Kinetochores are complex protein structures that form on the centromere of each chromosome during cell division. They play a pivotal role in mitosis, particularly in the segregation of chromosomes. Kinetochores are the attachment sites for spindle fibres, the microtubules that pull chromosomes apart during anaphase. They are essential for the movement and alignment of chromosomes. During metaphase, kinetochores ensure that each chromosome is properly attached to spindle fibres from opposite poles, a condition known as bi-orientation. This is crucial for equal segregation of chromosomes, as incorrect attachment can lead to unequal distribution of genetic material, resulting in cells with abnormal numbers of chromosomes, a condition known as aneuploidy, which can have serious implications including developmental disorders and cancer.

Errors in mitosis can have profound consequences on the cell and the organism.

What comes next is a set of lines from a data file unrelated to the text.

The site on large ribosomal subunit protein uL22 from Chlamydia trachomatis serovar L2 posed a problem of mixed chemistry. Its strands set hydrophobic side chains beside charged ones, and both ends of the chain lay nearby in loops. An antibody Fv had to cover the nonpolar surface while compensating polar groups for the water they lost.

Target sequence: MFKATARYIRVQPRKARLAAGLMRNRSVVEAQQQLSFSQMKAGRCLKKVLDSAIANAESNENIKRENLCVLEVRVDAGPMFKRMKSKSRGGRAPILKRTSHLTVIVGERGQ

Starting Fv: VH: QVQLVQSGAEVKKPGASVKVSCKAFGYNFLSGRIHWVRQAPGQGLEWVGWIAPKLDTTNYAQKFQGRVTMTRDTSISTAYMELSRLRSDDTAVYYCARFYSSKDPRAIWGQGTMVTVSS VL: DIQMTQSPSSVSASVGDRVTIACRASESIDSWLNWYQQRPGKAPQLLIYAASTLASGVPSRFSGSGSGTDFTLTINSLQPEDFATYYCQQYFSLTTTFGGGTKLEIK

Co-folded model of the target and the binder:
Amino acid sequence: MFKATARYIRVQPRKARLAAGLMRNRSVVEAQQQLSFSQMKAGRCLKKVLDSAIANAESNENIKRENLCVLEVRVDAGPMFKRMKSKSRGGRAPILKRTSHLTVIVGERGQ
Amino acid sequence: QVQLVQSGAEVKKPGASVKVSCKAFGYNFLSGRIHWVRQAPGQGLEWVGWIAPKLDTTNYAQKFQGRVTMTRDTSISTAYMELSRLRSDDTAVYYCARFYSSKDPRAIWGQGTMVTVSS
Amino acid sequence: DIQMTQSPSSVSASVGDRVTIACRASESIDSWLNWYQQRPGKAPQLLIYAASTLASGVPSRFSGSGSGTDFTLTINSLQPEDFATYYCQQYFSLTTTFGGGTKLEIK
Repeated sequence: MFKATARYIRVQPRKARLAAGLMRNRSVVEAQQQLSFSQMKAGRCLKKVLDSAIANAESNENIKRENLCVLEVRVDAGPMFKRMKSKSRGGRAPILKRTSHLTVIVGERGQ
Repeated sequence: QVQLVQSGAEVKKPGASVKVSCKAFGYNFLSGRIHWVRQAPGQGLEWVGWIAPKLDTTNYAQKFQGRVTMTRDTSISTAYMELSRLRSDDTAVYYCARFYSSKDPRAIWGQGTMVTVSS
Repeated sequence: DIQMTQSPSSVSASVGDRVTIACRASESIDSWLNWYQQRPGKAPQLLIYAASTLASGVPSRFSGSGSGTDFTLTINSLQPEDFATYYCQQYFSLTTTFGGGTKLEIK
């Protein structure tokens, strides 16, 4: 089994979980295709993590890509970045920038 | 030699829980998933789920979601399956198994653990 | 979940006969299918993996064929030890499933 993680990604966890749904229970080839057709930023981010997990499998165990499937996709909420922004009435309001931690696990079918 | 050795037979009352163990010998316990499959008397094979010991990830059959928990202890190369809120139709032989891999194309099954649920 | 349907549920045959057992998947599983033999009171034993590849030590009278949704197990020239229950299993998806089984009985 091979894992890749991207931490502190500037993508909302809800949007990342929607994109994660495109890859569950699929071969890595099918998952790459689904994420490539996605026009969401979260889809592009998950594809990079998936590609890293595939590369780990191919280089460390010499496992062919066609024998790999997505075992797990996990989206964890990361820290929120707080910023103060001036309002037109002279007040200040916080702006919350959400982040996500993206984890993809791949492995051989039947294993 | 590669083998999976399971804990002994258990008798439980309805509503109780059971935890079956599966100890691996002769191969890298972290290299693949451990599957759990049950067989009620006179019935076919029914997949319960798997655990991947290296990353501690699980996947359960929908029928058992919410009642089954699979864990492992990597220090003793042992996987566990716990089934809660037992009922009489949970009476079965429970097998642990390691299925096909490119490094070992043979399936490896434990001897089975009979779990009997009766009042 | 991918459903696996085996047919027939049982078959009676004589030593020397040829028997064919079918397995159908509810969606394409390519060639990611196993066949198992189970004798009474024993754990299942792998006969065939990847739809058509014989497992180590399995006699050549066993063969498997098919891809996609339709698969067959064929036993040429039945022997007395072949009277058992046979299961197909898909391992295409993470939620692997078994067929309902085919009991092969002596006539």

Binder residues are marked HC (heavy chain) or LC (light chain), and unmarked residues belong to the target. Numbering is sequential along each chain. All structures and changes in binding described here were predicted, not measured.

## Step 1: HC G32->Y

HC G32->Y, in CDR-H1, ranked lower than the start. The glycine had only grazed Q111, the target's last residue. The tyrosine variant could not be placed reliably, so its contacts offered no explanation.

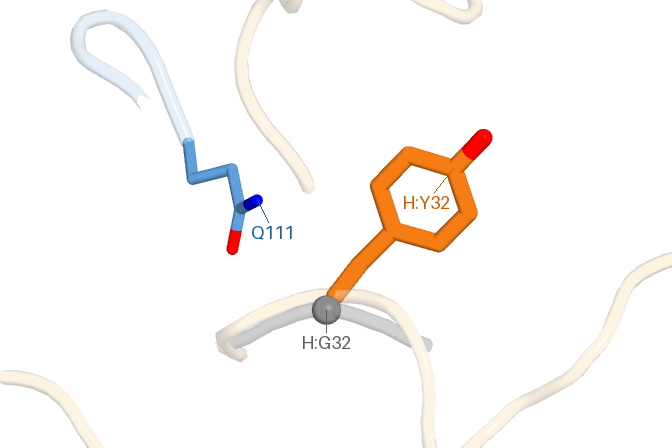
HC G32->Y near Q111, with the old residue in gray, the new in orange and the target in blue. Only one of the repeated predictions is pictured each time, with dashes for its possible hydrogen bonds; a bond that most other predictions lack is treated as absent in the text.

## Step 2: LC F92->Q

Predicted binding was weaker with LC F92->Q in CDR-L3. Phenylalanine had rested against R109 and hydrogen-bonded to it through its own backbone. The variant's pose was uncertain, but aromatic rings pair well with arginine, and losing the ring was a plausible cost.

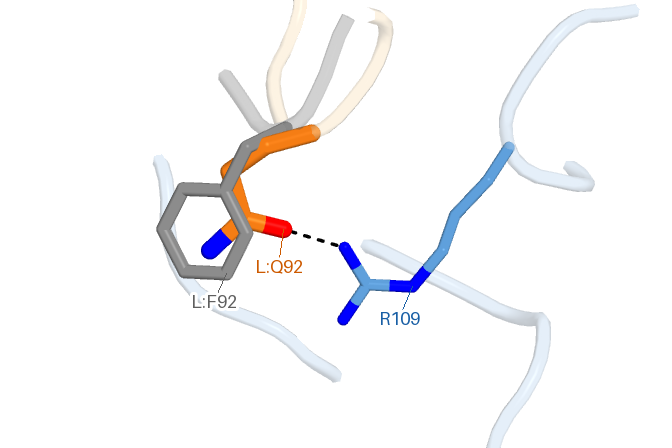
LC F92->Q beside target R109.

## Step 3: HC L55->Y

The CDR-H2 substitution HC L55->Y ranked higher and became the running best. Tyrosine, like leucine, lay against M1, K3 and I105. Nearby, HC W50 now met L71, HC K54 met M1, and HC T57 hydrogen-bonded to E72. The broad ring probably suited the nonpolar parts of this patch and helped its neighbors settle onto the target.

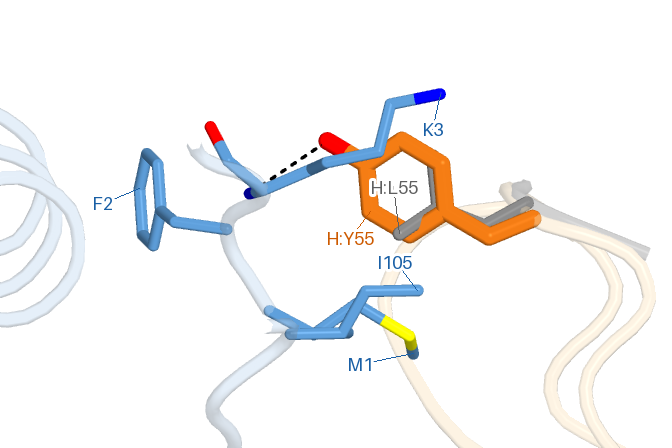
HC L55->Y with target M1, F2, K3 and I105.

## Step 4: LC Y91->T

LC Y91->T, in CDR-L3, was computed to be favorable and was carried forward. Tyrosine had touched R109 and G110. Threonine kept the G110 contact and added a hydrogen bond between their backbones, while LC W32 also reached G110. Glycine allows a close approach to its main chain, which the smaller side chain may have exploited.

One of the most significant outcomes is the production of cells with an abnormal number of chromosomes, a condition known as aneuploidy. This can occur due to non-disjunction, where sister chromatids fail to separate properly during anaphase. Aneuploidy can lead to various developmental disorders and diseases, including Down syndrome, which is caused by an extra copy of chromosome 21. Additionally, errors in mitosis can contribute to cancer development. Mutations that disrupt the normal regulation of the cell cycle can lead to uncontrolled cell division, producing a mass of abnormal cells known as a tumour. Moreover, mitotic errors can lead to genetic instability, increasing the likelihood of further mutations and accelerating tumour progression.

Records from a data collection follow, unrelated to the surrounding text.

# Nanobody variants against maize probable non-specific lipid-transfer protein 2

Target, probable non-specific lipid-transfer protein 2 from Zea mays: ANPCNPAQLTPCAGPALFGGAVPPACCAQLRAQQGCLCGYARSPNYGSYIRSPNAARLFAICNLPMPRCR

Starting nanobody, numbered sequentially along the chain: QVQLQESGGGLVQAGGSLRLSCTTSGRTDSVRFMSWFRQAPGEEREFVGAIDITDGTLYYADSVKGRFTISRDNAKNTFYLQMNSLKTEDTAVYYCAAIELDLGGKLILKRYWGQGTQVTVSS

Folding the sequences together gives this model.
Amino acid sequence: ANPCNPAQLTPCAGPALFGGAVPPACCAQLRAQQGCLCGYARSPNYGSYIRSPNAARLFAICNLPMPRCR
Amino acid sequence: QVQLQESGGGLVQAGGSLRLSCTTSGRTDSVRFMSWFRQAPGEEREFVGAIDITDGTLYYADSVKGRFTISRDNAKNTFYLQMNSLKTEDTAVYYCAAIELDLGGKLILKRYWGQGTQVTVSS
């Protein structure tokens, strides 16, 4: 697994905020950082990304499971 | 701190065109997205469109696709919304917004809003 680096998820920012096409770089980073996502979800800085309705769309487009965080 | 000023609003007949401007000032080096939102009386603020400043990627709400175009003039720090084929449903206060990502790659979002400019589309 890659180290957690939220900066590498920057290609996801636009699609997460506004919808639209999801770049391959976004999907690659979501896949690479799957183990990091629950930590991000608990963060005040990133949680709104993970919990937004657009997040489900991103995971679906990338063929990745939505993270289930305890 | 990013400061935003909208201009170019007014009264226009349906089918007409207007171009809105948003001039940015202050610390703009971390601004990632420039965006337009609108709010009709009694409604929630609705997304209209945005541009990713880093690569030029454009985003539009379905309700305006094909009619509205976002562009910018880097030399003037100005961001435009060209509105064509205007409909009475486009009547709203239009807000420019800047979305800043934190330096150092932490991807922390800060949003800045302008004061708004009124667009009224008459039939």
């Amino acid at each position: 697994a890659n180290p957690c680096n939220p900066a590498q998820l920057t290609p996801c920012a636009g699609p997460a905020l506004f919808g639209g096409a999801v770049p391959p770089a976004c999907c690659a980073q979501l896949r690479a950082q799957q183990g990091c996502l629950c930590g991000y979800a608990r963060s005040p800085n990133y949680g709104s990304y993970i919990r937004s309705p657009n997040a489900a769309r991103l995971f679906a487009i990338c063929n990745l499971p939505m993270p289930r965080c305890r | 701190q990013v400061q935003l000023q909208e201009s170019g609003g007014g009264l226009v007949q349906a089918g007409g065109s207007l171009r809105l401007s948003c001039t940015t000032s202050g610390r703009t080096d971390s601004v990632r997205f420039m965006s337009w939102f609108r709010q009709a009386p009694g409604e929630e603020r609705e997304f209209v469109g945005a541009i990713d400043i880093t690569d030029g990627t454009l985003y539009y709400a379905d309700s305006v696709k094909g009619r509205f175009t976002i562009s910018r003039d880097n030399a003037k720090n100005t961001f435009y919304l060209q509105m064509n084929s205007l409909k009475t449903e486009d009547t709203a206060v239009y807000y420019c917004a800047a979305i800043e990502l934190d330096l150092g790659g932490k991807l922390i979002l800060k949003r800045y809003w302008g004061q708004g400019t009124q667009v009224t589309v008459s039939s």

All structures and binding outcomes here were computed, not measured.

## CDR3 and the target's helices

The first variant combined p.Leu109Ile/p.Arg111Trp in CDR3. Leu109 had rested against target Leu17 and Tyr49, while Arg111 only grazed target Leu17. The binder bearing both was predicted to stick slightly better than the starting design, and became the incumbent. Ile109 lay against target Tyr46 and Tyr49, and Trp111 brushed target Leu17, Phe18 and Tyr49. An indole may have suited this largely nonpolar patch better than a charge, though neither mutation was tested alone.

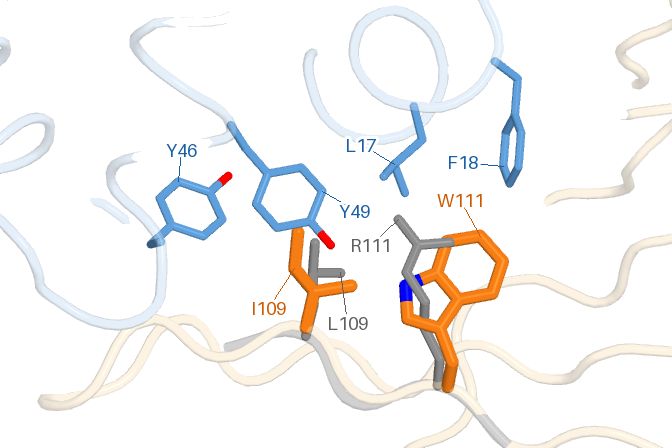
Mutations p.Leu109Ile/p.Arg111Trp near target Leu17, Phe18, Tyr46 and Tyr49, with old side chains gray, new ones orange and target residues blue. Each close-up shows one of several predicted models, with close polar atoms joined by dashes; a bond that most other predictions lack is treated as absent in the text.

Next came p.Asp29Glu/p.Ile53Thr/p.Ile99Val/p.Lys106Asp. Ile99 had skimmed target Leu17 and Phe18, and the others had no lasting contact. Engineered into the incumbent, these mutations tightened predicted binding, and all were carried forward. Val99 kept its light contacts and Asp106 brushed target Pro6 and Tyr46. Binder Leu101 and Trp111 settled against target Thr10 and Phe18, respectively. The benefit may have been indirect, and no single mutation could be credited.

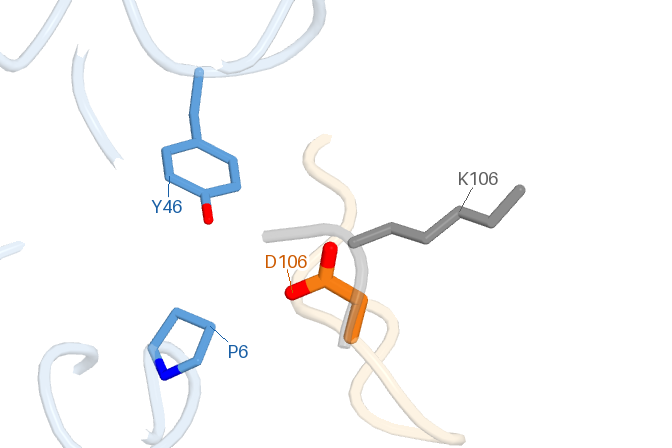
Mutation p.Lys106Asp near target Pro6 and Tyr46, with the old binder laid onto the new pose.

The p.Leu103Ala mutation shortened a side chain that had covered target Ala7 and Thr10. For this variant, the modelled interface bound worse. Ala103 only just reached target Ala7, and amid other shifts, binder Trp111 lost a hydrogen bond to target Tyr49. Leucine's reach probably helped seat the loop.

In both plant and animal cells, mitosis proceeds through the same stages: prophase, metaphase, anaphase, and telophase. However, there are key differences in the mechanisms, particularly during cytokinesis. In animal cells, cytokinesis occurs through the formation of a cleavage furrow. This furrow is created by a contractile ring of actin and myosin filaments that pinch the cell membrane inward, eventually dividing the cell into two. In contrast, plant cells, due to their rigid cell walls, cannot form a cleavage furrow. Instead, during telophase, a cell plate forms at the location of the former metaphase plate. This cell plate grows outward, aided by vesicles from the Golgi apparatus, until it reaches and fuses with the cell wall, thus dividing the cell into two.